> [EXTRACTED RECORDS]
[Start of section]
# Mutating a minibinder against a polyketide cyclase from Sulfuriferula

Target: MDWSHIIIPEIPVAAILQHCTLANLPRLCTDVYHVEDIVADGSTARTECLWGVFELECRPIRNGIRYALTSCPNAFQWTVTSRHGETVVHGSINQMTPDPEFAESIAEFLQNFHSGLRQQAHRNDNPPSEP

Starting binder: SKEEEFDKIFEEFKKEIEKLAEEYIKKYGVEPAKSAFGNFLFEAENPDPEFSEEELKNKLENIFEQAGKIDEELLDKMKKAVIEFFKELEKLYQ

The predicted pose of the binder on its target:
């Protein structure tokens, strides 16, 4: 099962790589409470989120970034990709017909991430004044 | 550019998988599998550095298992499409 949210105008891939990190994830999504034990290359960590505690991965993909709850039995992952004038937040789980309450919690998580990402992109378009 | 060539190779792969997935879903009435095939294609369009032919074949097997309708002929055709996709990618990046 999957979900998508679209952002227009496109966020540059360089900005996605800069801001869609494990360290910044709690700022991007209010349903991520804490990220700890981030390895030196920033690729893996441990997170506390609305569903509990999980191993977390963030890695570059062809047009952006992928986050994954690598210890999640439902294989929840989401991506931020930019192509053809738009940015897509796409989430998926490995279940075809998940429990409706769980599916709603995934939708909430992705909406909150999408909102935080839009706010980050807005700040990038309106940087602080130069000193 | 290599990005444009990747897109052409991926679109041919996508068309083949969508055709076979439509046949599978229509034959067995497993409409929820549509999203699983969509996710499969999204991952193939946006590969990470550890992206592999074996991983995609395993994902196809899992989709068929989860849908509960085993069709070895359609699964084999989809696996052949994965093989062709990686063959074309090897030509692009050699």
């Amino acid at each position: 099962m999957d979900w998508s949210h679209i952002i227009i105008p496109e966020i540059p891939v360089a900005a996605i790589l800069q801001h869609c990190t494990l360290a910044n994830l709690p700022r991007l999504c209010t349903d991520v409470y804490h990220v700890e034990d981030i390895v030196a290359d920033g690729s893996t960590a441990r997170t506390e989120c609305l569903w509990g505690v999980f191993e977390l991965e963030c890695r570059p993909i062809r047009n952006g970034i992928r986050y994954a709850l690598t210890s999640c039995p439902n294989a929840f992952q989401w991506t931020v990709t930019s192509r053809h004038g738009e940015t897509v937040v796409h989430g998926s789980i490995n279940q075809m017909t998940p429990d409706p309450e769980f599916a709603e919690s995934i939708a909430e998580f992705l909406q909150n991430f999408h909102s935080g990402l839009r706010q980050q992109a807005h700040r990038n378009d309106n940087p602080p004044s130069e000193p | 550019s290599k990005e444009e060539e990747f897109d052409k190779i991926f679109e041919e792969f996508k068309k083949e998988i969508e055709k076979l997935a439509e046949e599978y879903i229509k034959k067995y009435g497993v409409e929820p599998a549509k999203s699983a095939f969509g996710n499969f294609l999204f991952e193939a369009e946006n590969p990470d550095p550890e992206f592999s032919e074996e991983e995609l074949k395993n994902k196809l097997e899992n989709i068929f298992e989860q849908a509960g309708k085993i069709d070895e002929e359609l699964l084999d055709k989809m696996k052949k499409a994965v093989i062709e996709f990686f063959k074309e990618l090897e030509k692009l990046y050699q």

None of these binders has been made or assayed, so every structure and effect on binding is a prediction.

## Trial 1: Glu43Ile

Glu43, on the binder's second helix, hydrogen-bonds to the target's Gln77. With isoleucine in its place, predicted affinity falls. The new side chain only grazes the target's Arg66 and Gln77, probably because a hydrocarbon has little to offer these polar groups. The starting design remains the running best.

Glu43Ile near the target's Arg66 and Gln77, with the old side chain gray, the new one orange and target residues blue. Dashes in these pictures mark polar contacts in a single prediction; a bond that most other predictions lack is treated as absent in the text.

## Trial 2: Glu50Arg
[End of section]
[Start of section]
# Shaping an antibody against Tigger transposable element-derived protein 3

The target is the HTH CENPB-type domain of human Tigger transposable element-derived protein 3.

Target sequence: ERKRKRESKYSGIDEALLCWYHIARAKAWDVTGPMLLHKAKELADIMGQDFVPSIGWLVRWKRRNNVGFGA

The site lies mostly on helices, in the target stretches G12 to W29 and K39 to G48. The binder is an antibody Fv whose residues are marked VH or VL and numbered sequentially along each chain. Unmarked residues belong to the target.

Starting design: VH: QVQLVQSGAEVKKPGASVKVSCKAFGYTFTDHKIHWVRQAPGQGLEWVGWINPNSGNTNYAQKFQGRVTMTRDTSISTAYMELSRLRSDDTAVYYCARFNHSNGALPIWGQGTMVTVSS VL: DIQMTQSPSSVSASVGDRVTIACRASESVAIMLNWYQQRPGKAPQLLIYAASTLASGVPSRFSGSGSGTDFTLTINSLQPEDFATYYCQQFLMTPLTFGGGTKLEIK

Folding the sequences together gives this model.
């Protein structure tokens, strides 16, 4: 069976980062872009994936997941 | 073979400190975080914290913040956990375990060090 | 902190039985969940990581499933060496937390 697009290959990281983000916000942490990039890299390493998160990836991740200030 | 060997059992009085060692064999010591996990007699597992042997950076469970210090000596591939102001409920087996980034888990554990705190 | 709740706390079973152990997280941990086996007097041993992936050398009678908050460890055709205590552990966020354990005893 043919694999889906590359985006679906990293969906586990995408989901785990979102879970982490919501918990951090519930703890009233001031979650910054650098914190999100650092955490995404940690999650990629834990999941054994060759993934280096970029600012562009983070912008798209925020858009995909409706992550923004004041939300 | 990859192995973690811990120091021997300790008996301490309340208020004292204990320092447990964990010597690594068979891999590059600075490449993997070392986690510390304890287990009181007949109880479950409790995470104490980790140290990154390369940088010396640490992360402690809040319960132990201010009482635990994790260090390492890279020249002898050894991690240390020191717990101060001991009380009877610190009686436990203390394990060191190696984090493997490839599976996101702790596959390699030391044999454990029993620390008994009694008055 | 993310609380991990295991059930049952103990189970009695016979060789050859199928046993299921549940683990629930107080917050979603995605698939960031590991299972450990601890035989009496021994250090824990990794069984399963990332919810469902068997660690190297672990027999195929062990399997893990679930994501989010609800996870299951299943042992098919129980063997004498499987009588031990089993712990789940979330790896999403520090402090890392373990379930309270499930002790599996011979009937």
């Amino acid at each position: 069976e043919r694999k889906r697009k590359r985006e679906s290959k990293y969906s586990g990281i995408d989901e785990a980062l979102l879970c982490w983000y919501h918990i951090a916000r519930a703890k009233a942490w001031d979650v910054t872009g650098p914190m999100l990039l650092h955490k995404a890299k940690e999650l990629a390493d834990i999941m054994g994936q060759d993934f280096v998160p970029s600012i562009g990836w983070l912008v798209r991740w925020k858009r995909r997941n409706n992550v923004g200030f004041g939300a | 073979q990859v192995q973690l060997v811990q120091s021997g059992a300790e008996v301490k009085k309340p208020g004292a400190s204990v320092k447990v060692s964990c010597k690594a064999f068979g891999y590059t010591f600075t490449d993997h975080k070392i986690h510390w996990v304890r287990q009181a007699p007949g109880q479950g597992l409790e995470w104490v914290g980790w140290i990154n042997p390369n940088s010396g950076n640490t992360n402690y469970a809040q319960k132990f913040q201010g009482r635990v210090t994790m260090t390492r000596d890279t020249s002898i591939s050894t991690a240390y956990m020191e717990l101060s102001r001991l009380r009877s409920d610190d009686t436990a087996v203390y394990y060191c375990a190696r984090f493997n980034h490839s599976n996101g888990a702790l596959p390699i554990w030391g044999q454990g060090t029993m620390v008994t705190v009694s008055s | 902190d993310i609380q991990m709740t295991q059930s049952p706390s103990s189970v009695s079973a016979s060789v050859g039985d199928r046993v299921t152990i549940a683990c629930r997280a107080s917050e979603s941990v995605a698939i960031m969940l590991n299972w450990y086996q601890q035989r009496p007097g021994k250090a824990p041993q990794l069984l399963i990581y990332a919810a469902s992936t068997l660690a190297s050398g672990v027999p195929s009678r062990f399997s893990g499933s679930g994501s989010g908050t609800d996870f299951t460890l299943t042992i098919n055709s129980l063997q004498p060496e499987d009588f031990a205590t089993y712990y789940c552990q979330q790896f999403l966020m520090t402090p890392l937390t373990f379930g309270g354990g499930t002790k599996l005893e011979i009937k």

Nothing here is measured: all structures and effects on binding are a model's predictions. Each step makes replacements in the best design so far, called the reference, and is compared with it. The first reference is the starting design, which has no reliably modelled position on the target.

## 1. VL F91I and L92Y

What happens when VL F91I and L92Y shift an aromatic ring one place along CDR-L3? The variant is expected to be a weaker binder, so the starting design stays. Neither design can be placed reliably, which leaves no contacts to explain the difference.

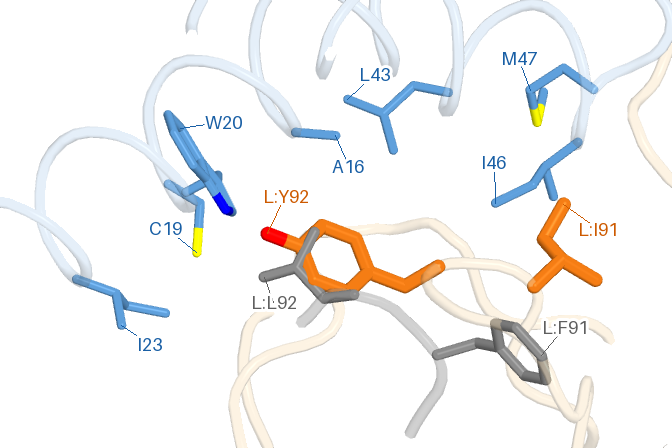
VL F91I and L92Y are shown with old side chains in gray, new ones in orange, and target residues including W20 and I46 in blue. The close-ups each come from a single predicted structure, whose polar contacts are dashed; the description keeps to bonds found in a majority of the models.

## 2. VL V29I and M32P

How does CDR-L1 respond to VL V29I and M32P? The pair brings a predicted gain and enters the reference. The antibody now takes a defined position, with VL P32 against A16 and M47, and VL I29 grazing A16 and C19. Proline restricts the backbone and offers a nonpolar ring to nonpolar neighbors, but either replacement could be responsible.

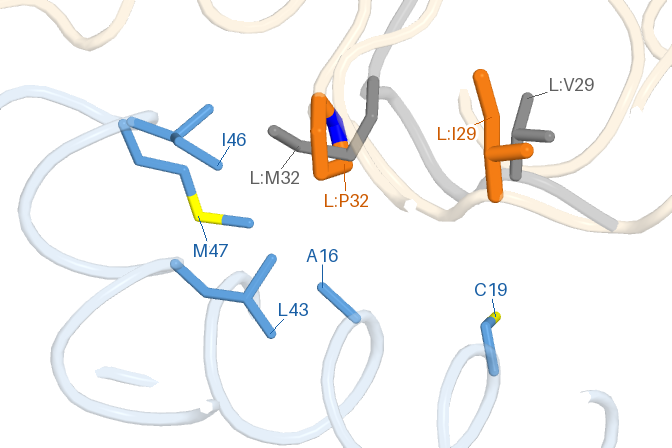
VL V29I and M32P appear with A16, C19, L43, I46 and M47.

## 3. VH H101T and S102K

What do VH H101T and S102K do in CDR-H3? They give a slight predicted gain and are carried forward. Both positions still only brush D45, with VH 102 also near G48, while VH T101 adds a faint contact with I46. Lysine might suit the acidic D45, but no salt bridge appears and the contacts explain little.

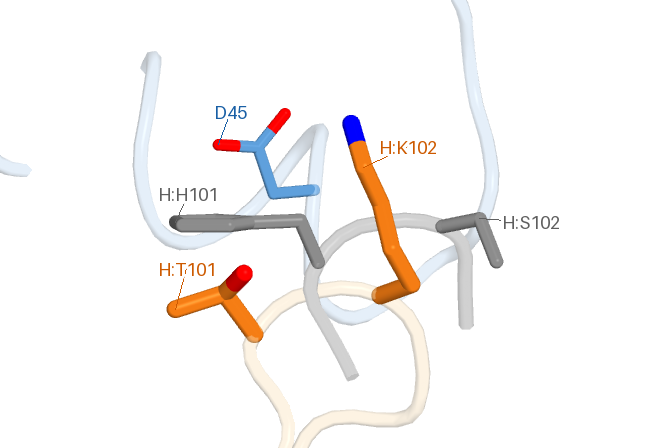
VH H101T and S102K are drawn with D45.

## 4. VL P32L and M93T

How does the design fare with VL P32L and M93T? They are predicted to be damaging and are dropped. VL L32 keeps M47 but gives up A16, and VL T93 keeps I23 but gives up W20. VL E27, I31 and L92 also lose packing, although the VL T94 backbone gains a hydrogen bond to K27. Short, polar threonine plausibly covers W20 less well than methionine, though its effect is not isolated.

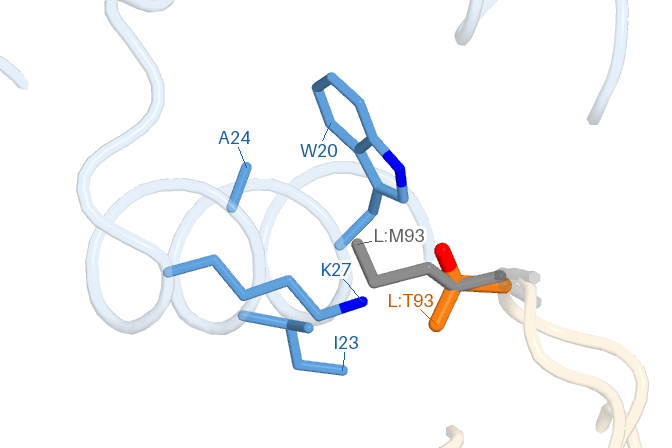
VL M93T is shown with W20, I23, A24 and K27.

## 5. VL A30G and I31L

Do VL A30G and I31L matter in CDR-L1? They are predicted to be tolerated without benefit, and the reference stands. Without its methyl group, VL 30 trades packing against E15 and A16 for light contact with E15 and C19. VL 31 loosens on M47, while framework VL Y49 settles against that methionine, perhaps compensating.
[End of section]
> [WORK INSTRUCTION]
Please return only the lines above, starting at the line that has "VL V29I and M32P appear" and ending at the line that has "What do VH H101T", keeping both and leaving each one unchanged.

> [EXPECTED OUTPUT]
VL V29I and M32P appear with A16, C19, L43, I46 and M47.

## 3. VH H101T and S102K

What do VH H101T and S102K do in CDR-H3? They give a slight predicted gain and are carried forward. Both positions still only brush D45, with VH 102 also near G48, while VH T101 adds a faint contact with I46. Lysine might suit the acidic D45, but no salt bridge appears and the contacts explain little.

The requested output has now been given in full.